Apparently I misjudged.
Well, to be fair, I only saw any of them because (after saving) I thought "how bad could it be, really?" 😅
Same for me. I'm aware of two ways to get a game over in the first act, but both are very telegraphed, repeatedly. Each one has at least one NPC outright telling you not to do this, because if you continue with the thing you are doing, you WILL die.
Of course, I save scummed just to see. First, because I had this idea like, "I know it's supposed to be a catastrophe that could theoretically crater the entire coast, but...what if I trigger it really far down underground and then run really fast? (It did not work.)
The second was me deliberately egging on a self-styled god and then doubling down on it sincerely because I wanted to see what their in-game stats looked like, or at least how fast they could squash me and in what exciting fashion. Friends, I did not even get to enter initiative.
But a person has to really be pushing back the lower limits of the bell curve to make me believe they couldn't have foreseen a single one of these.
There's a choice like that in Nier Automata. Instant game over. It's very amusing and unlocks an ending achievement.
They are all over the place; but they are also so obvious if you didn't know they would lead to a game over, you'd have to be illiterate. Like at one point in Act 1, you are pretty much given the option to say "Go ahead. Try it." When Lae'zel thinks you're turning and has a knife to your throat. If you can't guess what happens next: That's on you.
If there's an instant game over now on that one, that's new. All I had to do was have someone else in camp cast a Revivify on Tav.
Off the top of my head, in no particular order:
The monastery one makes sense if you are going into the game blind, but it makes no sense in the context of knowing what >! going into the prism and then refusing to kill your guardian!< results in.

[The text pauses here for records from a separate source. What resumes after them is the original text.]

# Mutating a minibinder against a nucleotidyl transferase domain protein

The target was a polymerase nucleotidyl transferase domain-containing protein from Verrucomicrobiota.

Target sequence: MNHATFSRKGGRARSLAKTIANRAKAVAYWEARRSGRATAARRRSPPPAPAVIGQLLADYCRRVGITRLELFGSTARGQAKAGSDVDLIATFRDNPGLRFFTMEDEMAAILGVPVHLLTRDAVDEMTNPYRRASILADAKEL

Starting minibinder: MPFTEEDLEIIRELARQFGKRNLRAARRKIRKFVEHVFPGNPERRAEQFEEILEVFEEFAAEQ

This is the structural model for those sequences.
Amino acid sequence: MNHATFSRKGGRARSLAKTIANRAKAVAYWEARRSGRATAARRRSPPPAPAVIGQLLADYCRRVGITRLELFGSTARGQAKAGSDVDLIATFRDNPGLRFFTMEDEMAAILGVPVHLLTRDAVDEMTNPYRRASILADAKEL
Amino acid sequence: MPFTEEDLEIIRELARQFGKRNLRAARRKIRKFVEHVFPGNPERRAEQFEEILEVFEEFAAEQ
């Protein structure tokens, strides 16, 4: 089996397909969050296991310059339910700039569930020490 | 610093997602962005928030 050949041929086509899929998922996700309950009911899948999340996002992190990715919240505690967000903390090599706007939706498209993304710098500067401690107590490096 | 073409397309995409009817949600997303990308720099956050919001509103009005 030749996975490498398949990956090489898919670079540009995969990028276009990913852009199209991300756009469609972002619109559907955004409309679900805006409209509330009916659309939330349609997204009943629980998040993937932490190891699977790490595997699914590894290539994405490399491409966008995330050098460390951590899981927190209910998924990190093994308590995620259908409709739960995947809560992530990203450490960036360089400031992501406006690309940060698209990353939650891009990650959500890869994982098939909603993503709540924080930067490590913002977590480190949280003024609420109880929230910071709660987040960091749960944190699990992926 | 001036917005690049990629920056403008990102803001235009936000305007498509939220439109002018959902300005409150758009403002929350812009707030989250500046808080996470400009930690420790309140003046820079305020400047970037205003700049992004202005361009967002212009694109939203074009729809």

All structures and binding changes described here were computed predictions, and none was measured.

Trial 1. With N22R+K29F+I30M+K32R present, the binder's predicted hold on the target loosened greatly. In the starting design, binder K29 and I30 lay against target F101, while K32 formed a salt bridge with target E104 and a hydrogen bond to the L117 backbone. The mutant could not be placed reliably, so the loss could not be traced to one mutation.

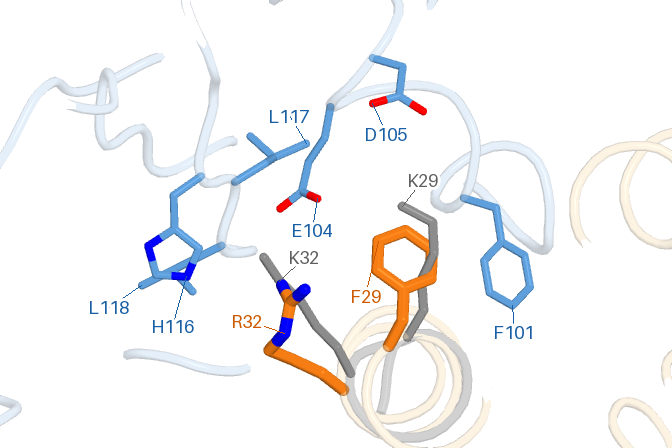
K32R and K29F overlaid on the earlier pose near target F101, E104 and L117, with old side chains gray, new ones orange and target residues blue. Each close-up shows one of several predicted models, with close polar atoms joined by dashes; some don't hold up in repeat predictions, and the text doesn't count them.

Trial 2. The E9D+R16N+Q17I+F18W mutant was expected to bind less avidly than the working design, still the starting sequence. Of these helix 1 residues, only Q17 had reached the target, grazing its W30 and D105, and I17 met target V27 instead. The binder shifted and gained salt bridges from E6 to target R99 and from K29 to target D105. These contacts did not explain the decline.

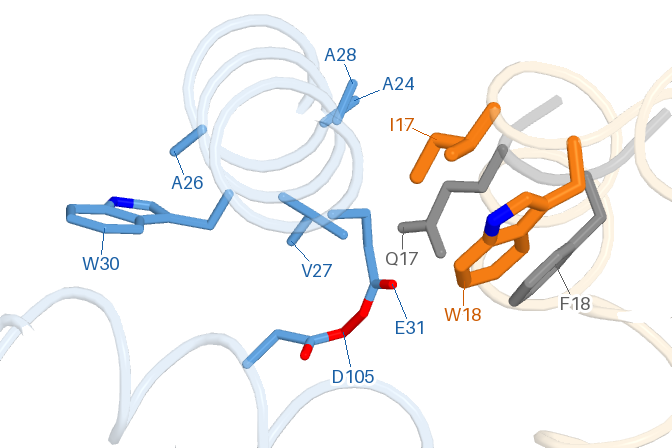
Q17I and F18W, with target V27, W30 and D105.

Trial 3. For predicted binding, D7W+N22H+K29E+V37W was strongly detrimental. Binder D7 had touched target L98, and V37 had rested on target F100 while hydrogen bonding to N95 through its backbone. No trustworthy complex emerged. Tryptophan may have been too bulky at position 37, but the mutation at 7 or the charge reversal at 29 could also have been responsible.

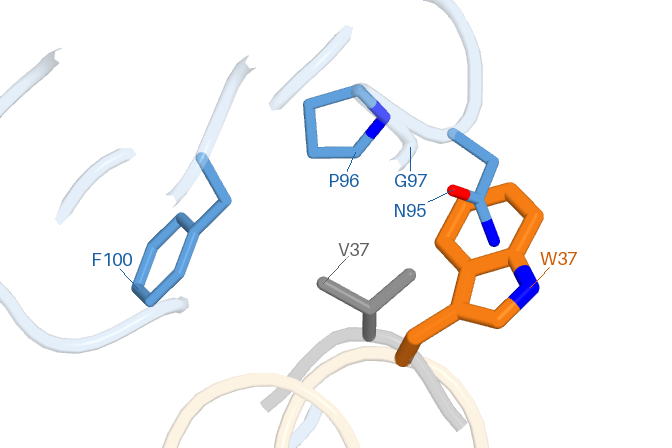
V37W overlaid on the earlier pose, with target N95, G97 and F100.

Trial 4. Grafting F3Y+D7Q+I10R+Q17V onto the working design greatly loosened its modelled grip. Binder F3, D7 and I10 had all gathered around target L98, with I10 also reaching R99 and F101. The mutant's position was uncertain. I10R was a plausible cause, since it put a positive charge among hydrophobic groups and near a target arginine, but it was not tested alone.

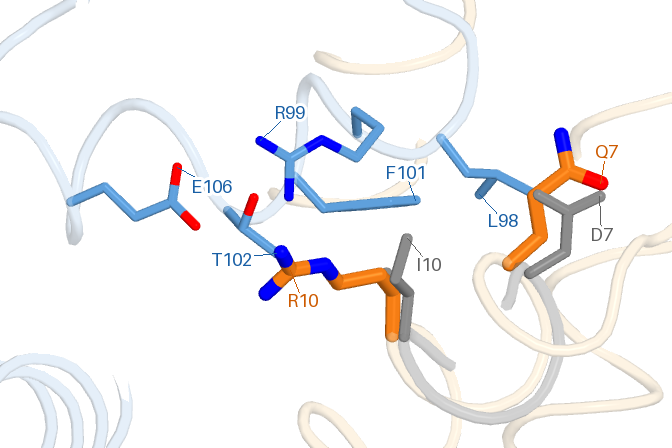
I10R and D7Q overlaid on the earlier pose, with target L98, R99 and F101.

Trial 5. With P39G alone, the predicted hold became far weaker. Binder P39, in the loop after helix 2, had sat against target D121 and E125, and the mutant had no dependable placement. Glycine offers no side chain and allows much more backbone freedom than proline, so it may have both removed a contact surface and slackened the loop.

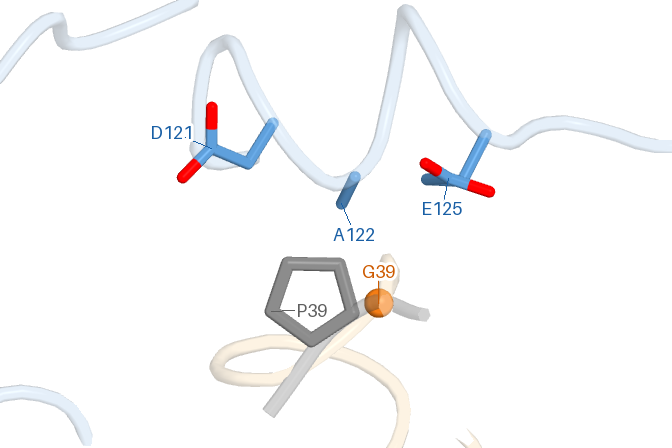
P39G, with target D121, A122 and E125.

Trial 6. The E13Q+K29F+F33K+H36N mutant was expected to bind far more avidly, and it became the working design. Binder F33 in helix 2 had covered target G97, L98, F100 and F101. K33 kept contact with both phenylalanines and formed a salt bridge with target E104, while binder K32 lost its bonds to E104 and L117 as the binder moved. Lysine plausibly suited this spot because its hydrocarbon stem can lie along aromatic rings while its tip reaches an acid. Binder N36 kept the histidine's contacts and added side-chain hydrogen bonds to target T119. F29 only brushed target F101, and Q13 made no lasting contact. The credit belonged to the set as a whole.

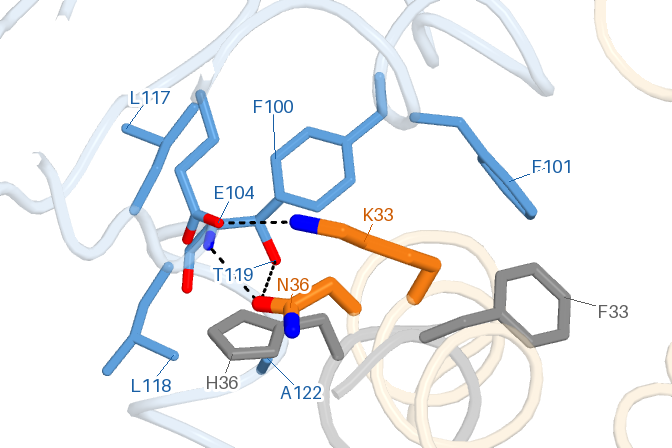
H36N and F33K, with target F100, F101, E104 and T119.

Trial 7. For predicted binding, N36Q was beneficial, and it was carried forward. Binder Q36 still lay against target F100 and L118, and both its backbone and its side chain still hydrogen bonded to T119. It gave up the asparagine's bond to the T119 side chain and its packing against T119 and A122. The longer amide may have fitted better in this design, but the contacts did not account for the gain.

How come not going along in the first situation gets you killed but not going along in the second situation doesn't? What circumstances have changed?
Refusing to go in doesn't necessarily get you killed, it just puts you into a fight. We're talking about the third option, where
spoiler
you're not only refusing, but you're also insulting and outright provoking a quasi-god with predictable results.Spoiler markup is different on Lemmy, by the by.
So you're telling me the difference in whether or not someone chooses to kill you when there is no question or not of whether they are capable of doing so is a provocation? That ignores the material reality that you are in possession of an artifact that the person has made their main focus and you refuse to give it up peacefully and you are in their territory. Vlaketh has the ability to smite you right there and take the prism but just doesn't for... reasons? That's bad writing in my opinion. Either don't allow Vlaketh to encounter the player at the creche, don't give her the ability to insta kill the PCs, or make the deadly mistake to march into the heart of the creche against your guardian's wishes.
I love the game, but it's not without it's flaws in the writing and I think this is an example of that.
It's crystal clear by that point that just killing Tav and party and taking the prism is Plan B, considering they weren't killed on sight at multiple points upon arriving. As is revealed much later,
spoiler
with the prism out of her control, she's in a race against Orpheus and the stakes couldn't be higher for her. If she loses, her empire and likely her existence are forfeit. Killing everyone puts her back at square one, and she may not have time for that. Once provoked, she uses a Wish on the party (hell of a way to go out). Obviously, she's either already tried that as soon as she lost the prism, or she dares not risk it because Wish is notorious for backfiring. Monkey's Paw scenarios and all that.Or maybe Wish was just something fun they wanted to include. 🤷♀️
A common theme I noticed is: if someone is in a position to kill you, and you dare it - it dares, and you die.
A prisoner that I found ran away from prison. They saw that they'll never go back, and have an explosive barrel near them and a fuse, threathening to blow it up.
If you dare them, they will blow themselves - and you - to pieces. Instant game over.